Most adverse effects in the study were rated as mild to moderate by participants, occurring mostly on the day of the study, Karlin said. Those included euphoric feelings, illusions and hallucinations, anxiety, abnormal thinking, headaches, dizziness, nausea, excessive sweating, vomiting, numbness or tingling of the skin, and pupil dilation.
A long history of LSD research
When the MM120 clinical trial began in August 2022, it marked the first time LSD had been studied in a medical setting in over 40 years, Karlin said.
During the 1940s and early 1950s, tens of thousands of patients took LSD and other psychotropics to study their effects on cancer anxiety, alcoholism, opioid use disorder, depression, and post-traumatic stress disorder or PTSD. Researchers began to see psychedelics as possible “new tools for shortening psychotherapy.”
But when Harvard University psychologists Timothy Leary and Richard Alpert were fired from the Harvard Psilocybin Project in 1963 after the university discovered they had been giving LSD to their students, the use of psychedelics for research began to lose its luster.

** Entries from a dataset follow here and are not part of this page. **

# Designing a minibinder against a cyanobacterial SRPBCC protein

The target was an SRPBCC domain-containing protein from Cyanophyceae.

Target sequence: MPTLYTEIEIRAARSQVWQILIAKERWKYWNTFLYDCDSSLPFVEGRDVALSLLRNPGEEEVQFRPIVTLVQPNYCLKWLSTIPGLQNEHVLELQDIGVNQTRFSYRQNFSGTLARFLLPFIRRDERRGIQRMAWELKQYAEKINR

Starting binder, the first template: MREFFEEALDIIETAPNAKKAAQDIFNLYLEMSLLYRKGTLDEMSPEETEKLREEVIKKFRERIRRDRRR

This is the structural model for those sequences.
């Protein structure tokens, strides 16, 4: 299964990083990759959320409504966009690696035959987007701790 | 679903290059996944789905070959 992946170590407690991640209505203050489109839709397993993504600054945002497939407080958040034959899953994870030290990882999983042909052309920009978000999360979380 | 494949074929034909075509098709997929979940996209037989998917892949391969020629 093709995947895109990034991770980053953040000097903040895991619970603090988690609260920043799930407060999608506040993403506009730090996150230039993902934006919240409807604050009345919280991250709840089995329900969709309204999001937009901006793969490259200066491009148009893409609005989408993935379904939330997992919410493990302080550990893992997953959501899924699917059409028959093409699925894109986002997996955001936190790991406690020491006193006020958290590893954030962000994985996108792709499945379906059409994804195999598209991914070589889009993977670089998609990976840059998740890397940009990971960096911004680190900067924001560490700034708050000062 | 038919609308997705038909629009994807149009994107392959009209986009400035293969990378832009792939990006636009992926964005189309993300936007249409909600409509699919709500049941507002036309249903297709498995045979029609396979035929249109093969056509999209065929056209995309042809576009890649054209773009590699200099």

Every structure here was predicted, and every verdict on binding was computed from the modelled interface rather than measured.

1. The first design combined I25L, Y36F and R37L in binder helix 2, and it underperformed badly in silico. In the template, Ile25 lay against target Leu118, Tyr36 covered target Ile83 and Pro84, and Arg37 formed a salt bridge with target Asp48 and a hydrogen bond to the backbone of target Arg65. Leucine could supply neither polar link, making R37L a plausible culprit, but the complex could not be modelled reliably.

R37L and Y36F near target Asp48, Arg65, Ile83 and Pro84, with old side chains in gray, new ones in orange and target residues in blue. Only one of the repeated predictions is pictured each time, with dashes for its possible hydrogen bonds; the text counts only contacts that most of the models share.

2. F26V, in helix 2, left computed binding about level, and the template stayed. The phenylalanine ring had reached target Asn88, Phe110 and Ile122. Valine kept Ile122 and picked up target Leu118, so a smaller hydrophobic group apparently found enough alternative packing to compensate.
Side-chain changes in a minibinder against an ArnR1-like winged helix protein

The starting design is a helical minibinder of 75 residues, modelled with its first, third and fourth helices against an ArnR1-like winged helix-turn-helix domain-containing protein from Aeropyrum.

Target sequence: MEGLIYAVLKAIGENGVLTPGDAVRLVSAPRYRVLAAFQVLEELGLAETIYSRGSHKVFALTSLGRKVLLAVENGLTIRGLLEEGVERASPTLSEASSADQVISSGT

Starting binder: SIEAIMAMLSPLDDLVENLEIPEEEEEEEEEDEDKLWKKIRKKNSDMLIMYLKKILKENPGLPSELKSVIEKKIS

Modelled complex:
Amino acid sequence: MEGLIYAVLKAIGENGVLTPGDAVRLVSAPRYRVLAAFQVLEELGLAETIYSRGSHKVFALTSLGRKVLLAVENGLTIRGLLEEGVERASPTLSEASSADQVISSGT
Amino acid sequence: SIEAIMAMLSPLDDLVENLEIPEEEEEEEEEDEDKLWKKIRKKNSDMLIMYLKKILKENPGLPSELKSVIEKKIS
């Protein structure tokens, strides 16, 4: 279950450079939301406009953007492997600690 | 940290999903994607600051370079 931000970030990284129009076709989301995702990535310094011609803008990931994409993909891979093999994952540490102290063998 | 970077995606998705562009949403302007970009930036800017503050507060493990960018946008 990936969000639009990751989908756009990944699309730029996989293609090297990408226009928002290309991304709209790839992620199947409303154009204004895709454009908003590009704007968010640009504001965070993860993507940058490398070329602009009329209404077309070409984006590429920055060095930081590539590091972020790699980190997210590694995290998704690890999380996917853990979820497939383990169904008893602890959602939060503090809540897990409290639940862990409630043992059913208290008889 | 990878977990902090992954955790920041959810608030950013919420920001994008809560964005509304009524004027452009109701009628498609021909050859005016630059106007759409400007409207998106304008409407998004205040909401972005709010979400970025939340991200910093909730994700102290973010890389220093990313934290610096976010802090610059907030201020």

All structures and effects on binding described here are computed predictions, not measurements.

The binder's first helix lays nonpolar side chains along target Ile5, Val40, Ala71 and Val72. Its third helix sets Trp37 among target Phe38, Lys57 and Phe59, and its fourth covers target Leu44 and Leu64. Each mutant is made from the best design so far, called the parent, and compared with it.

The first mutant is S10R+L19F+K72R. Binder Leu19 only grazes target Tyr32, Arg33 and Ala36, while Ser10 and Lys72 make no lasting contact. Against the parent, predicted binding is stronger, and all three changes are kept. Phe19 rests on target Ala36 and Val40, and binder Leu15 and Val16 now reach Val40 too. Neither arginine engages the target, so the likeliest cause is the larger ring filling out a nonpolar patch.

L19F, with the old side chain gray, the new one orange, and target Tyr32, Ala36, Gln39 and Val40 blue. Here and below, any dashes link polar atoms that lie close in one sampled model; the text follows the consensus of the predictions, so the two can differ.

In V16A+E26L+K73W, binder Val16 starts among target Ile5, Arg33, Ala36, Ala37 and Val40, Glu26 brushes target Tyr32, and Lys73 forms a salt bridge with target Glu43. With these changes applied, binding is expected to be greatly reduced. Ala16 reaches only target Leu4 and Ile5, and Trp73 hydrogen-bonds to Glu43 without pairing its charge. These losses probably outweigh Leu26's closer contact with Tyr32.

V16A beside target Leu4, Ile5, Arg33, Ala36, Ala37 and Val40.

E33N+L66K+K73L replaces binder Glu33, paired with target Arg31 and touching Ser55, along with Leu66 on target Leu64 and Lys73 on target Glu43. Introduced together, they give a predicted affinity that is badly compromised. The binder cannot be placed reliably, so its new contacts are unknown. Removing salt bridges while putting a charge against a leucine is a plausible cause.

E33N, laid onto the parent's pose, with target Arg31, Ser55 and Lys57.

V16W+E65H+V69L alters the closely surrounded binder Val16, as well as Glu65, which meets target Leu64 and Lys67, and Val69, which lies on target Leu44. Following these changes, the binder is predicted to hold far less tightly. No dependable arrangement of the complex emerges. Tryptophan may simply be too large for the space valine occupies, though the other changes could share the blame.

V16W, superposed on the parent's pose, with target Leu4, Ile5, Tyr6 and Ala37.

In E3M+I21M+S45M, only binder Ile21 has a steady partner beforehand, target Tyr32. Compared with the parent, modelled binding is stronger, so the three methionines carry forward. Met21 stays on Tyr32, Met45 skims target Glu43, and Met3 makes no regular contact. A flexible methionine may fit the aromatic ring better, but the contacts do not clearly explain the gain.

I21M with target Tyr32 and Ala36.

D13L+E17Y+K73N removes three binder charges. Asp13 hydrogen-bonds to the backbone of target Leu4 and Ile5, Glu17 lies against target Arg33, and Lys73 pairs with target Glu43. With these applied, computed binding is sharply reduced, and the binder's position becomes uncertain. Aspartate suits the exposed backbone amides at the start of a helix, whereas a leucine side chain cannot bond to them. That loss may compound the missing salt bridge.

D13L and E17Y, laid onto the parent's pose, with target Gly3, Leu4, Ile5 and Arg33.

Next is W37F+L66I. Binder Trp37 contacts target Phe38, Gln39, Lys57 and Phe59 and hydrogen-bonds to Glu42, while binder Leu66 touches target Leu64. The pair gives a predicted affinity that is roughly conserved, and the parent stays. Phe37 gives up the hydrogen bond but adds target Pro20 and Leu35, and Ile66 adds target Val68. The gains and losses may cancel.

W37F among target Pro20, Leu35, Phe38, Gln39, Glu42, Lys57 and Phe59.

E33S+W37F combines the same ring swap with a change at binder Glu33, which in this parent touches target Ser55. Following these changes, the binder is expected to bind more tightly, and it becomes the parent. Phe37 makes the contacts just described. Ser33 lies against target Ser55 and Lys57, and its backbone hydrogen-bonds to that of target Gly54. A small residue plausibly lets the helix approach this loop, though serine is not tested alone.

Leary began to speak out publicly, encouraging young people to take LSD recreationally. He quickly became the face of the drug counterculture movement with his signature message, “Turn on, tune in, drop out.”
No longer administered solely in the relative safety of a lab or psychiatrist’s office, LSD began to feature in horror stories of bad “acid” trips at colleges and concerts — headlines that appeared alongside images of anti-Vietnam protests and Woodstock attendees.
In 1968, the United States outlawed LSD and research projects were shut down or forced underground. Then came the 1970 Controlled Substances Act, signed by President Richard Nixon. It classified all hallucinogenics, including psilocybin, as Schedule I drugs — substances with “no currently accepted medical use” and a high probability of abuse.
Clarification: This story has been updated to more precisely reflect the FDA approval process.